:: The problem ::
Please transcribe the data below in full, word for word, without the images.

(Dataset entries)

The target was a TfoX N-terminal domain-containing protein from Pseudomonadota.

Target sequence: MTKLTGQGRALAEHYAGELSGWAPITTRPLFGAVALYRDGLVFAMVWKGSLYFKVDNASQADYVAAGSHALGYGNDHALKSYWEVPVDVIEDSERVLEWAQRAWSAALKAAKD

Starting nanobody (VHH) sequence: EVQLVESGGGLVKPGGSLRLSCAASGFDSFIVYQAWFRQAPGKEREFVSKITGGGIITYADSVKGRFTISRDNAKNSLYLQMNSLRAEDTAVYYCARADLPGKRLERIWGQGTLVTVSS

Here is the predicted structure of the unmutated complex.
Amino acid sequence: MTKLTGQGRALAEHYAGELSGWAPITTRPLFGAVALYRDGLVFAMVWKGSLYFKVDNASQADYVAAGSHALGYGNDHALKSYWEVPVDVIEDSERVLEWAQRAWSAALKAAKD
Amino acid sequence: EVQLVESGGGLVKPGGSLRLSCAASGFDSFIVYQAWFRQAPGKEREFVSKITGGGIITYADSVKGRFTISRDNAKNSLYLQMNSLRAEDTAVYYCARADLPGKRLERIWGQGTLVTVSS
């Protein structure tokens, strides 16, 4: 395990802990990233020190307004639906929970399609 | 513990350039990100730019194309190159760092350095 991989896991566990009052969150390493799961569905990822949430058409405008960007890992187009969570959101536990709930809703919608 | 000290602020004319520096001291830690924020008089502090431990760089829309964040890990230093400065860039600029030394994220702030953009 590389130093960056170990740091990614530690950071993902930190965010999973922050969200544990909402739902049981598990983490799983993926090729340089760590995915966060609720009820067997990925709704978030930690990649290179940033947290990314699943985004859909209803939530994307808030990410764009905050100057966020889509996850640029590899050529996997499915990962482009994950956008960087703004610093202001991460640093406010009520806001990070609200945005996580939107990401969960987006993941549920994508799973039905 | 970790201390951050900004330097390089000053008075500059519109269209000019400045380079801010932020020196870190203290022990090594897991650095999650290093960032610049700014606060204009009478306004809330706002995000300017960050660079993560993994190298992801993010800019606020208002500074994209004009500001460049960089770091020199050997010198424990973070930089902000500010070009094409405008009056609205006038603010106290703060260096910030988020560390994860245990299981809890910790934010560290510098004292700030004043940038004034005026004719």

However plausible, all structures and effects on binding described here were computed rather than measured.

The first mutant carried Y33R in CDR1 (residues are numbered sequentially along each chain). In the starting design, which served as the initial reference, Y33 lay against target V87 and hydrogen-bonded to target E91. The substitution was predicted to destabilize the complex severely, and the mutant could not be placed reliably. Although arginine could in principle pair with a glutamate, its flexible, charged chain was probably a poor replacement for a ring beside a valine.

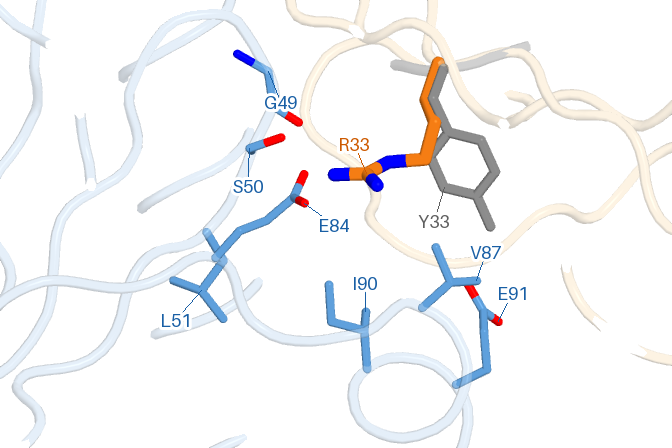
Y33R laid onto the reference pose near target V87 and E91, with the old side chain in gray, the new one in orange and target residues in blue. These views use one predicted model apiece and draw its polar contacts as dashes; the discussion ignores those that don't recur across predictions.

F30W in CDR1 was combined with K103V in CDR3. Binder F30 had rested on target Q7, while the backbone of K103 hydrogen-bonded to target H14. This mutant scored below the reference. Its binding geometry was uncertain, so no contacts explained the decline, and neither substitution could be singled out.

:: Answer for the task ::
The target was a TfoX N-terminal domain-containing protein from Pseudomonadota.

Target sequence: MTKLTGQGRALAEHYAGELSGWAPITTRPLFGAVALYRDGLVFAMVWKGSLYFKVDNASQADYVAAGSHALGYGNDHALKSYWEVPVDVIEDSERVLEWAQRAWSAALKAAKD

Starting nanobody (VHH) sequence: EVQLVESGGGLVKPGGSLRLSCAASGFDSFIVYQAWFRQAPGKEREFVSKITGGGIITYADSVKGRFTISRDNAKNSLYLQMNSLRAEDTAVYYCARADLPGKRLERIWGQGTLVTVSS

Here is the predicted structure of the unmutated complex.
Amino acid sequence: MTKLTGQGRALAEHYAGELSGWAPITTRPLFGAVALYRDGLVFAMVWKGSLYFKVDNASQADYVAAGSHALGYGNDHALKSYWEVPVDVIEDSERVLEWAQRAWSAALKAAKD
Amino acid sequence: EVQLVESGGGLVKPGGSLRLSCAASGFDSFIVYQAWFRQAPGKEREFVSKITGGGIITYADSVKGRFTISRDNAKNSLYLQMNSLRAEDTAVYYCARADLPGKRLERIWGQGTLVTVSS
């Protein structure tokens, strides 16, 4: 395990802990990233020190307004639906929970399609 | 513990350039990100730019194309190159760092350095 991989896991566990009052969150390493799961569905990822949430058409405008960007890992187009969570959101536990709930809703919608 | 000290602020004319520096001291830690924020008089502090431990760089829309964040890990230093400065860039600029030394994220702030953009 590389130093960056170990740091990614530690950071993902930190965010999973922050969200544990909402739902049981598990983490799983993926090729340089760590995915966060609720009820067997990925709704978030930690990649290179940033947290990314699943985004859909209803939530994307808030990410764009905050100057966020889509996850640029590899050529996997499915990962482009994950956008960087703004610093202001991460640093406010009520806001990070609200945005996580939107990401969960987006993941549920994508799973039905 | 970790201390951050900004330097390089000053008075500059519109269209000019400045380079801010932020020196870190203290022990090594897991650095999650290093960032610049700014606060204009009478306004809330706002995000300017960050660079993560993994190298992801993010800019606020208002500074994209004009500001460049960089770091020199050997010198424990973070930089902000500010070009094409405008009056609205006038603010106290703060260096910030988020560390994860245990299981809890910790934010560290510098004292700030004043940038004034005026004719």

However plausible, all structures and effects on binding described here were computed rather than measured.

The first mutant carried Y33R in CDR1 (residues are numbered sequentially along each chain). In the starting design, which served as the initial reference, Y33 lay against target V87 and hydrogen-bonded to target E91. The substitution was predicted to destabilize the complex severely, and the mutant could not be placed reliably. Although arginine could in principle pair with a glutamate, its flexible, charged chain was probably a poor replacement for a ring beside a valine.

Y33R laid onto the reference pose near target V87 and E91, with the old side chain in gray, the new one in orange and target residues in blue. These views use one predicted model apiece and draw its polar contacts as dashes; the discussion ignores those that don't recur across predictions.

F30W in CDR1 was combined with K103V in CDR3. Binder F30 had rested on target Q7, while the backbone of K103 hydrogen-bonded to target H14. This mutant scored below the reference. Its binding geometry was uncertain, so no contacts explained the decline, and neither substitution could be singled out.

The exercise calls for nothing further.